Transcribe the data below verbatim from the line with "## Variant 4: D28I" to the line with "The mutation is predicted". Include both of those lines.

**Material shown:**
===============
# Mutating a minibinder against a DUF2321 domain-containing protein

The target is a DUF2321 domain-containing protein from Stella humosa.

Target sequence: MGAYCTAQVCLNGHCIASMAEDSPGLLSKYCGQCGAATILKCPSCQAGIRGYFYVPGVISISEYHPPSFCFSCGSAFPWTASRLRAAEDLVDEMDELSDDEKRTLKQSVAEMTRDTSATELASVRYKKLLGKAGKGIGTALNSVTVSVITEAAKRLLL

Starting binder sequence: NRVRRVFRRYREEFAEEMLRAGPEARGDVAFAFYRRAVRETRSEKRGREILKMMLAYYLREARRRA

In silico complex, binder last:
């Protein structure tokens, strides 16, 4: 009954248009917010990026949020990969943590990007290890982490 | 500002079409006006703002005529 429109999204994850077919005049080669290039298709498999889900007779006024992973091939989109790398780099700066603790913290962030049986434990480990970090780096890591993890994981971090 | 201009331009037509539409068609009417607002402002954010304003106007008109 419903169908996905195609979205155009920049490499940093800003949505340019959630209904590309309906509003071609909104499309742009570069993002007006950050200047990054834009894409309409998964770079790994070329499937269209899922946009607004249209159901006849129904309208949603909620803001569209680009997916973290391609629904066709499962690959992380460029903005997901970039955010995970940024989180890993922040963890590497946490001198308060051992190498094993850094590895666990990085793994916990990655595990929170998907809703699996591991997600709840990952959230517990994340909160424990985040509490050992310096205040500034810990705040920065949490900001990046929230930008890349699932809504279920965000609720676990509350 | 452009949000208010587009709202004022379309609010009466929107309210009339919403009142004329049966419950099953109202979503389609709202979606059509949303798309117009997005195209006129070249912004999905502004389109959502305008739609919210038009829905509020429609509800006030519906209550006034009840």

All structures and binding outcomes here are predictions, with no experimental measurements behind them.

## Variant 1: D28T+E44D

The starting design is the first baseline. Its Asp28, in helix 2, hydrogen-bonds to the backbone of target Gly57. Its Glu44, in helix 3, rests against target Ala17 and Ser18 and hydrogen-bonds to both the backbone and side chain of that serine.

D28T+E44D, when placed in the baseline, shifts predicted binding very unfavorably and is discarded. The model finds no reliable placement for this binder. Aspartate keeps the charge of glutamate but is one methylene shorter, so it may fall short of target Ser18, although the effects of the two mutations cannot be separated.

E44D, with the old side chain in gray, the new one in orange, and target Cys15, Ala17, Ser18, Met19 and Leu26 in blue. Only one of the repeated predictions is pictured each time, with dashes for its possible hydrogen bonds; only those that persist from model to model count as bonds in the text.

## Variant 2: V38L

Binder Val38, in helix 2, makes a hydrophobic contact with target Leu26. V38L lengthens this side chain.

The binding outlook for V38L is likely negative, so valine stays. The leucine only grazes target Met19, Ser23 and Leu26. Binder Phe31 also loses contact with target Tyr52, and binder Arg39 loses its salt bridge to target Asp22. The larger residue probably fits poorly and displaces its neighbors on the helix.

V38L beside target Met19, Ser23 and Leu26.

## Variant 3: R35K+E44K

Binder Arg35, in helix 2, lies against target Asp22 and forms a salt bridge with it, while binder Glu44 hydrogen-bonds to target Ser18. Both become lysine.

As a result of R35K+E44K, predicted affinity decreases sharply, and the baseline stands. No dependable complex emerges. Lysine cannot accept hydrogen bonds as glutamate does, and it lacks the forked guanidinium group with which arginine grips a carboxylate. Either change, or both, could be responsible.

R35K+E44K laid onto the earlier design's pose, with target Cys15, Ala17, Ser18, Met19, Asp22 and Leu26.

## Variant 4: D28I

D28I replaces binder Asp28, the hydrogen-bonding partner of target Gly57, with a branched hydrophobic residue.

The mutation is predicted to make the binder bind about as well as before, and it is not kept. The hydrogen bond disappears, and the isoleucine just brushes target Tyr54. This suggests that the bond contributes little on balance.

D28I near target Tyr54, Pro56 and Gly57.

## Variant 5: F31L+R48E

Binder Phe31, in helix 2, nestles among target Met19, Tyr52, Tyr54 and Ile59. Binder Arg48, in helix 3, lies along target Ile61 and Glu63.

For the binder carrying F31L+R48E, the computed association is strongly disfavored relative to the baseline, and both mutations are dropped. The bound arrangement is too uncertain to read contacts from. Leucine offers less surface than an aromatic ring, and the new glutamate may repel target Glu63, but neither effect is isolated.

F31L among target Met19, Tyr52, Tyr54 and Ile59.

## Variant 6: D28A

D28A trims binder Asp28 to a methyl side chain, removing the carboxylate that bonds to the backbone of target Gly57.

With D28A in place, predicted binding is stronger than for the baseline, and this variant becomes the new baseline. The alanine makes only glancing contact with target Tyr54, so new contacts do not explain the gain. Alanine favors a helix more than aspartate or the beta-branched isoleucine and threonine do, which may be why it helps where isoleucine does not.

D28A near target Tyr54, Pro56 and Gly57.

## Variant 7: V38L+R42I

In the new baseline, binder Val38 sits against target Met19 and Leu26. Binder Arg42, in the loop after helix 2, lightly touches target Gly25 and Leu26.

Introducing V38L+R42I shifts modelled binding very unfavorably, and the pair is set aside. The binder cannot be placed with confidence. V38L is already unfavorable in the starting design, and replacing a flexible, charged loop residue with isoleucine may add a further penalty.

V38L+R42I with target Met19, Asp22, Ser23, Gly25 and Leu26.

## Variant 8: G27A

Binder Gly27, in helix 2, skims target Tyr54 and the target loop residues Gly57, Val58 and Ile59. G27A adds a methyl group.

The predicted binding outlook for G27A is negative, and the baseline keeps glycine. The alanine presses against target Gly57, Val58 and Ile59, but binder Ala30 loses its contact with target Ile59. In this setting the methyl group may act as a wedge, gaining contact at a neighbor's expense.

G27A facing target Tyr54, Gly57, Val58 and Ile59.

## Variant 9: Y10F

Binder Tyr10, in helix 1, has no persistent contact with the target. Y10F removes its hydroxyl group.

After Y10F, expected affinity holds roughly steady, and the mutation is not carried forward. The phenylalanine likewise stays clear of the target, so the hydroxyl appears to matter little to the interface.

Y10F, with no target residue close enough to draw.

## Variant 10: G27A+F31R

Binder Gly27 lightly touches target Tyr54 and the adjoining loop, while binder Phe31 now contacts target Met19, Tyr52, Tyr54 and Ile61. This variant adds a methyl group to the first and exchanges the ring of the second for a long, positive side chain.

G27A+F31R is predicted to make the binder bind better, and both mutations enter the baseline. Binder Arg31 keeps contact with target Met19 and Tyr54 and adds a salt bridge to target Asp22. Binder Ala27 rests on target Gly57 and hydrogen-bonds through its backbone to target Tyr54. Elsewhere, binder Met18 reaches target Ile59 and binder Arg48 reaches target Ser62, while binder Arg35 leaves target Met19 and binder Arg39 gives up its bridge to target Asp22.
===============
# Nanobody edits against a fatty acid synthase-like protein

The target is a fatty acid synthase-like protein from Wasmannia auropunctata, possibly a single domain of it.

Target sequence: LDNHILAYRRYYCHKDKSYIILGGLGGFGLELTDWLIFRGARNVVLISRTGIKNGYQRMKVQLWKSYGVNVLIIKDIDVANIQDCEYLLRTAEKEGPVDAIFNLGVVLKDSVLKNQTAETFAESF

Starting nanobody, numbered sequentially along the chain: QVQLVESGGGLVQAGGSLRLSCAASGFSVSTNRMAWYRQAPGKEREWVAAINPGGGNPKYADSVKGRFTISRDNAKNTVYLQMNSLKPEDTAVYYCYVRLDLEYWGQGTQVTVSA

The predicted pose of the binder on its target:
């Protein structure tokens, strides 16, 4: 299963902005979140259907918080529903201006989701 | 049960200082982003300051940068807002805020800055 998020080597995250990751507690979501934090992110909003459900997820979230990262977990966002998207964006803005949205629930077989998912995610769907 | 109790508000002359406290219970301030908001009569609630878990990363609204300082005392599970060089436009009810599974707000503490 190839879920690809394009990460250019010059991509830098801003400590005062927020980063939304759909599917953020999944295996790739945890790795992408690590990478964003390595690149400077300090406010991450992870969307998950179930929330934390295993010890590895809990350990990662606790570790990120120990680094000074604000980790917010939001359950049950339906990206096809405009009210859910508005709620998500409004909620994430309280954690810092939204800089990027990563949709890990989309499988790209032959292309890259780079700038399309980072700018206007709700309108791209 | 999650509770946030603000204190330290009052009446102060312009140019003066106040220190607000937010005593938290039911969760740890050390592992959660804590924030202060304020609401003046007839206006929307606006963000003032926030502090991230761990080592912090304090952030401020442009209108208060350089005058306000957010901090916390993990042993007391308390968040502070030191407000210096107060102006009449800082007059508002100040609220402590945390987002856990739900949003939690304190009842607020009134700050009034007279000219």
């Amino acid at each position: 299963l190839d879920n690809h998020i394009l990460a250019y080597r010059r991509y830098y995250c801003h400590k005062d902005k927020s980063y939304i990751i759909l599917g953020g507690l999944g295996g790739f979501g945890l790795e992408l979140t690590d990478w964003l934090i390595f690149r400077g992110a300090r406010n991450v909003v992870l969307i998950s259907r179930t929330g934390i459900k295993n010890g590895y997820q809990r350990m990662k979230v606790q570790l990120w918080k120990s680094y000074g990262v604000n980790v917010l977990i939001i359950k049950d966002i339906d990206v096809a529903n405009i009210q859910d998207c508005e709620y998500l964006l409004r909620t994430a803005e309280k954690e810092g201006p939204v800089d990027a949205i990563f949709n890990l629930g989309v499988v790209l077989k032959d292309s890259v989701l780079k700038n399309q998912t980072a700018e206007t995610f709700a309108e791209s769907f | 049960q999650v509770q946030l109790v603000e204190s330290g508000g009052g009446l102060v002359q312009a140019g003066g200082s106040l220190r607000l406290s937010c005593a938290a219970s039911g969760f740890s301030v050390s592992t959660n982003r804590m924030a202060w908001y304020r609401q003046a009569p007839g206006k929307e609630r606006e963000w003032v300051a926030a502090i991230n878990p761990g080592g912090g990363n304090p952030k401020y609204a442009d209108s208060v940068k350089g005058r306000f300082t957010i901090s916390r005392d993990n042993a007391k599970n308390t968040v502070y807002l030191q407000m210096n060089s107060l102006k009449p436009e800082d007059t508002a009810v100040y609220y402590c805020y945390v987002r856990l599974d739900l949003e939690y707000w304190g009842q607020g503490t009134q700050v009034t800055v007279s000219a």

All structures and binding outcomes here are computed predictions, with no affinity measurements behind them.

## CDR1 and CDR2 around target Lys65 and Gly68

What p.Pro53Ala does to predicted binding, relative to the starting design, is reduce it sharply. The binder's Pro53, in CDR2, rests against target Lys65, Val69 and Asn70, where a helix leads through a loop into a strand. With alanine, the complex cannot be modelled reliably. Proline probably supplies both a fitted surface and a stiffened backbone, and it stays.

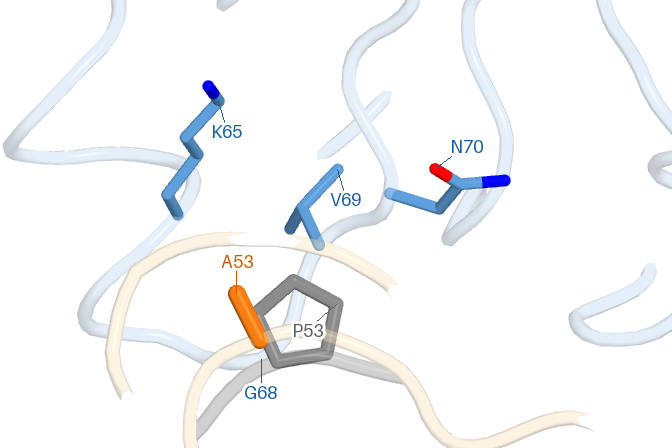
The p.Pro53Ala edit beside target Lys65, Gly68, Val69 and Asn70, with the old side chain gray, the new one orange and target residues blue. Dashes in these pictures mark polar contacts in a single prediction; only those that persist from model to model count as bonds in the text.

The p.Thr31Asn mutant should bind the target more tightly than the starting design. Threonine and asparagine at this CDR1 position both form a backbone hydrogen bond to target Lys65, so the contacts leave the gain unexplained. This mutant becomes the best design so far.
===============
**Result:**
## Variant 4: D28I

D28I replaces binder Asp28, the hydrogen-bonding partner of target Gly57, with a branched hydrophobic residue.

The mutation is predicted to make the binder bind about as well as before, and it is not kept. The hydrogen bond disappears, and the isoleucine just brushes target Tyr54. This suggests that the bond contributes little on balance.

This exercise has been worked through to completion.